どうか、みなさんもこの詩集をお読みいただき、ご感想をお寄せください。
浮田要三研究家 宮尾 彰
推薦します
新版「ありとリボン」に寄せて 小﨑 唯(浮田要三長女)
新版「ありとリボン」は、脳性麻痺という障がいを持って生まれた(天才少女詩人)山口雅代さん(80歳)が、小学校入学前から卒業するまでの詩(口述筆記含)を母ワサカさんがまとめられた、「ガリ版刷りの手作り詩集」から生まれたものです。
その詩集を見た竹中郁先生が編集をされ、「ありとリボン」と名前を付けて出版されました。(1955年)
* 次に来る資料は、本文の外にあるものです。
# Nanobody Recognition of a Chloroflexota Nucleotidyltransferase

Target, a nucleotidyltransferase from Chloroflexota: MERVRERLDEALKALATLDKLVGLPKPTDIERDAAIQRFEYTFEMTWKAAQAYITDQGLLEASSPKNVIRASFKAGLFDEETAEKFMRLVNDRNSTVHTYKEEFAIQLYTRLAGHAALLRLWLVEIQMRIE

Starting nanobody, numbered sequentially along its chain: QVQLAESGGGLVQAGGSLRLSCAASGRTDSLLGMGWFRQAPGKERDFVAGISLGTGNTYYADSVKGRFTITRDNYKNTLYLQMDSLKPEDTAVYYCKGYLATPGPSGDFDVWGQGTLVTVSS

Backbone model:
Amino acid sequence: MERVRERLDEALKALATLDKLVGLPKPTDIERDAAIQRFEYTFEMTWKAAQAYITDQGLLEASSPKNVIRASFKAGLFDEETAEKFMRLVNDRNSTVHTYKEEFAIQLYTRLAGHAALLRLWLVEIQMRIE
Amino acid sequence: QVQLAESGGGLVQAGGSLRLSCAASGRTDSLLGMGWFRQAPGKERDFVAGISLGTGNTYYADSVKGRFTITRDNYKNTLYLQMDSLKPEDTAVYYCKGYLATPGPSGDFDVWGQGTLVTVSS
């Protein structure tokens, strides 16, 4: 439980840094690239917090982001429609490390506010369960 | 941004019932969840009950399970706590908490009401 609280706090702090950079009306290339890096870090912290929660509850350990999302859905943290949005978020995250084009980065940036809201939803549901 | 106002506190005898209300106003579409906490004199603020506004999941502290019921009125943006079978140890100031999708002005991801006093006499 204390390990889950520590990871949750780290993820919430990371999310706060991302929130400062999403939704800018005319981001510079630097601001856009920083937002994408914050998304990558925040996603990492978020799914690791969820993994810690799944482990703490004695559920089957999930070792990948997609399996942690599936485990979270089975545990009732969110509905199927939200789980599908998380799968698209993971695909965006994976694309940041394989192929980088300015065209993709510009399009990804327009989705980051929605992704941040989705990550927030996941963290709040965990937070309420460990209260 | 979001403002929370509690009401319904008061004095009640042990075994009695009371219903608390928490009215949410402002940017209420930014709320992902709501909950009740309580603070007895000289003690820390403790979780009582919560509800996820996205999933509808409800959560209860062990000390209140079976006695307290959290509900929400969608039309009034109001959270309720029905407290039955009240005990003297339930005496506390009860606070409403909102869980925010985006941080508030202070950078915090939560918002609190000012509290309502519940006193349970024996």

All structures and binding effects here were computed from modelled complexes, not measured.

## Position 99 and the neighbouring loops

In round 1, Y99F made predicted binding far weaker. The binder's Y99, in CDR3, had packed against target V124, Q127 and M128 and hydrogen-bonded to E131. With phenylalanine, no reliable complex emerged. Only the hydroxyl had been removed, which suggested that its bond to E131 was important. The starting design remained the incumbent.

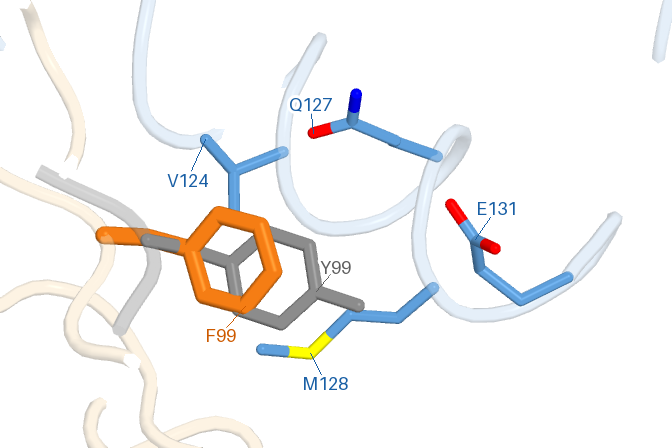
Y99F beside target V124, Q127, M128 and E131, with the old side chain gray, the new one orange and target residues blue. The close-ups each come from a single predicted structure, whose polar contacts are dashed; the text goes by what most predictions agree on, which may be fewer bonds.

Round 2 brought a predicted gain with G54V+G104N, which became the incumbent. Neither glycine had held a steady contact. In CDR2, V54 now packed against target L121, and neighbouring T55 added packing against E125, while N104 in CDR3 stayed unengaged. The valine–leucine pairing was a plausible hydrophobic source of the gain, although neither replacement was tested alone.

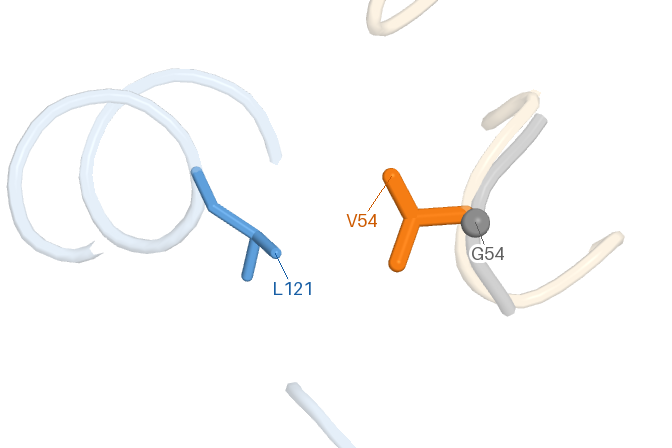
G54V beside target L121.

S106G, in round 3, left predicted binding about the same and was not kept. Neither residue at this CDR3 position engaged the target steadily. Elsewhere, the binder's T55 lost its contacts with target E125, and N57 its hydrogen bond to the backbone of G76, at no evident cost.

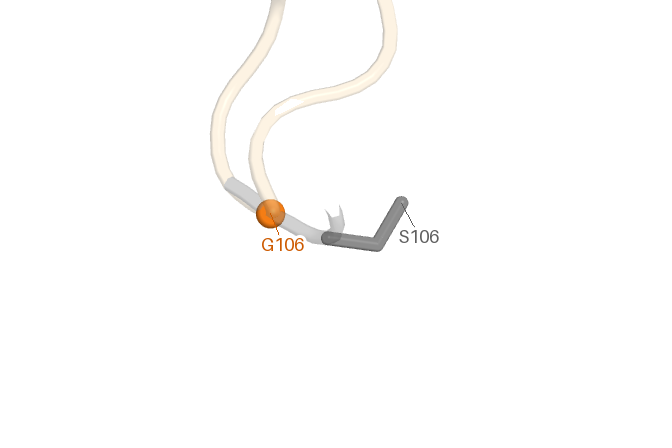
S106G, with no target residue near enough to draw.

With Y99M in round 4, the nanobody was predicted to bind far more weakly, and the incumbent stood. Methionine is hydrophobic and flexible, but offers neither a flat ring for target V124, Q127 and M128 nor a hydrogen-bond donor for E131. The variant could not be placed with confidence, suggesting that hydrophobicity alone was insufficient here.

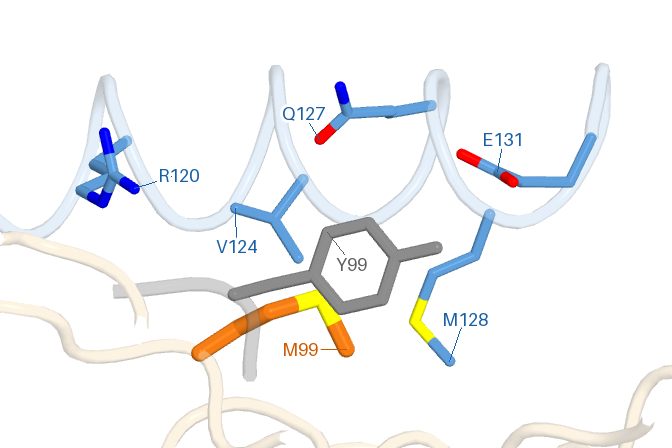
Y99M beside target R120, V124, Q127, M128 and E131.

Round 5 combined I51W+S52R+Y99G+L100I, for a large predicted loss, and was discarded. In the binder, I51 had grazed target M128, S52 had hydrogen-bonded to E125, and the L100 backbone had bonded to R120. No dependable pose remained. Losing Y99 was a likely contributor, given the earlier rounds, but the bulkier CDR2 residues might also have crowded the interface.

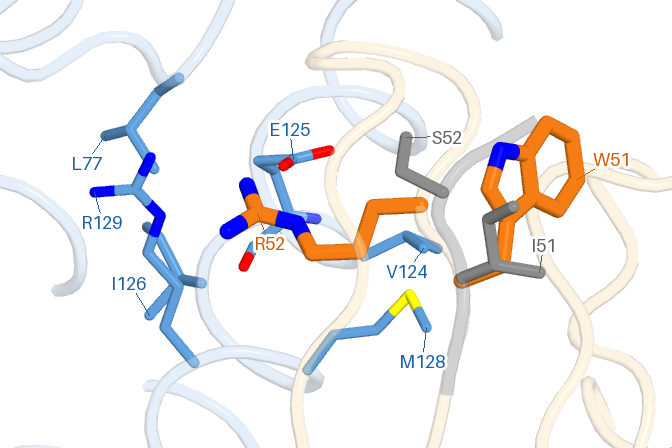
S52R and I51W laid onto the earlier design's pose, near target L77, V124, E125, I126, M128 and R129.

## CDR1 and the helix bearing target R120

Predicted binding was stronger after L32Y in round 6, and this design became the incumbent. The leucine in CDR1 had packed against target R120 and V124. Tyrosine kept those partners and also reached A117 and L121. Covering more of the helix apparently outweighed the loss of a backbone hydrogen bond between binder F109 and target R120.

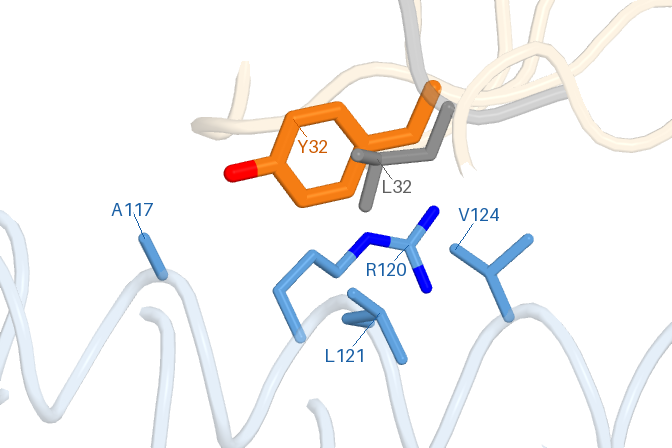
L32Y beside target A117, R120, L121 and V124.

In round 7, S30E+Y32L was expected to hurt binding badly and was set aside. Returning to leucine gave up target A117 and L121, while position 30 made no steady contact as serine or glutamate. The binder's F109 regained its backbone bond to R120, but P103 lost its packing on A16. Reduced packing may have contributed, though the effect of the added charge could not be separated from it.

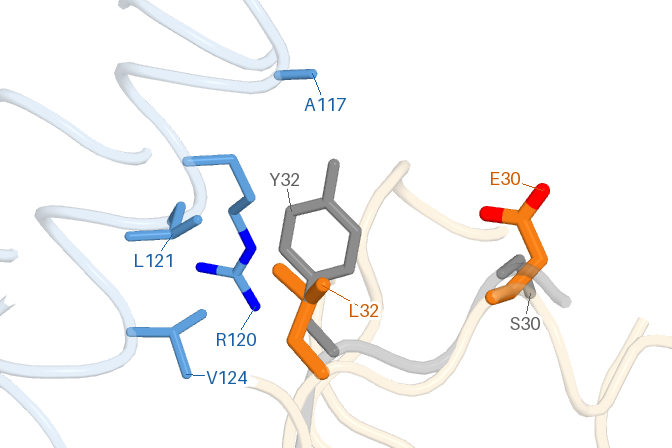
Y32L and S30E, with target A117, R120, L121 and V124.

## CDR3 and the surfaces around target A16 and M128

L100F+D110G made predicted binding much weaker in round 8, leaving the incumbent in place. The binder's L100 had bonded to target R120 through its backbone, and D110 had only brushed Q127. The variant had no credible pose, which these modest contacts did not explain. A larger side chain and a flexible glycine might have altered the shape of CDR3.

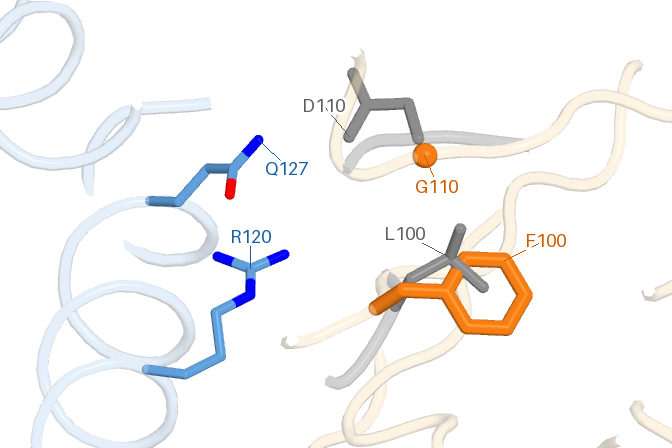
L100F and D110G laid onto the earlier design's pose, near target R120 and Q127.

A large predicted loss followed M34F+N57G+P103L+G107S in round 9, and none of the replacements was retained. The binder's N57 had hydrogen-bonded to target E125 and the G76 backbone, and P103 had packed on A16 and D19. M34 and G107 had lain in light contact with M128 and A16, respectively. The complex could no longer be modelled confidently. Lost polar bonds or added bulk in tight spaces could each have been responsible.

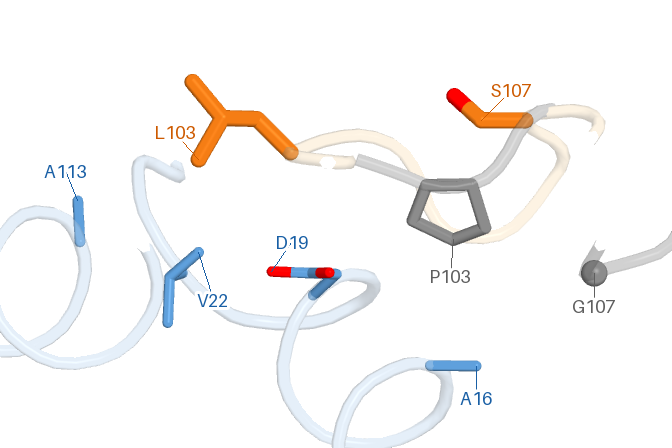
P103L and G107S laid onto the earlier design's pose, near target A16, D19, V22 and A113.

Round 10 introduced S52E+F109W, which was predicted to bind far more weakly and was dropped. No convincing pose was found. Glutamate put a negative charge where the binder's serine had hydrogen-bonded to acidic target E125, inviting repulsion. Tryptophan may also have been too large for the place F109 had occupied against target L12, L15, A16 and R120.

竹中先生編集の「ありとリボン」を、この度、「『きりん』のこと」足立巻一、「山口雅代さんのこと」浮田要三、「山口雅代さんとの出会い」黒田清(元読売新聞記者)の付録を付けて、新版「ありとリボン」として発刊されました。
この詩集は、必ずや万人の心を深く耕し、生きる歩みに強い勇気を与えてくれると確信しています。
特に心打たれたのは、「山口雅代さんとの出会い」の中に出てくる、雅代さんから黒田清さんに宛てた、ご自身の「生きる指針を得た時の経験」を綴った長い手紙です。
この本は、「はじめに」から始まり、当時の「雅代さんの詩」以外のすべて(あとがき、年譜、付録「きりん」)を自らの心に納めた後に、当時の雅代ちゃんの世界に入られることをお勧めします。
1人でも多くの方の「生きる力」の応援団になれますよう、願っています。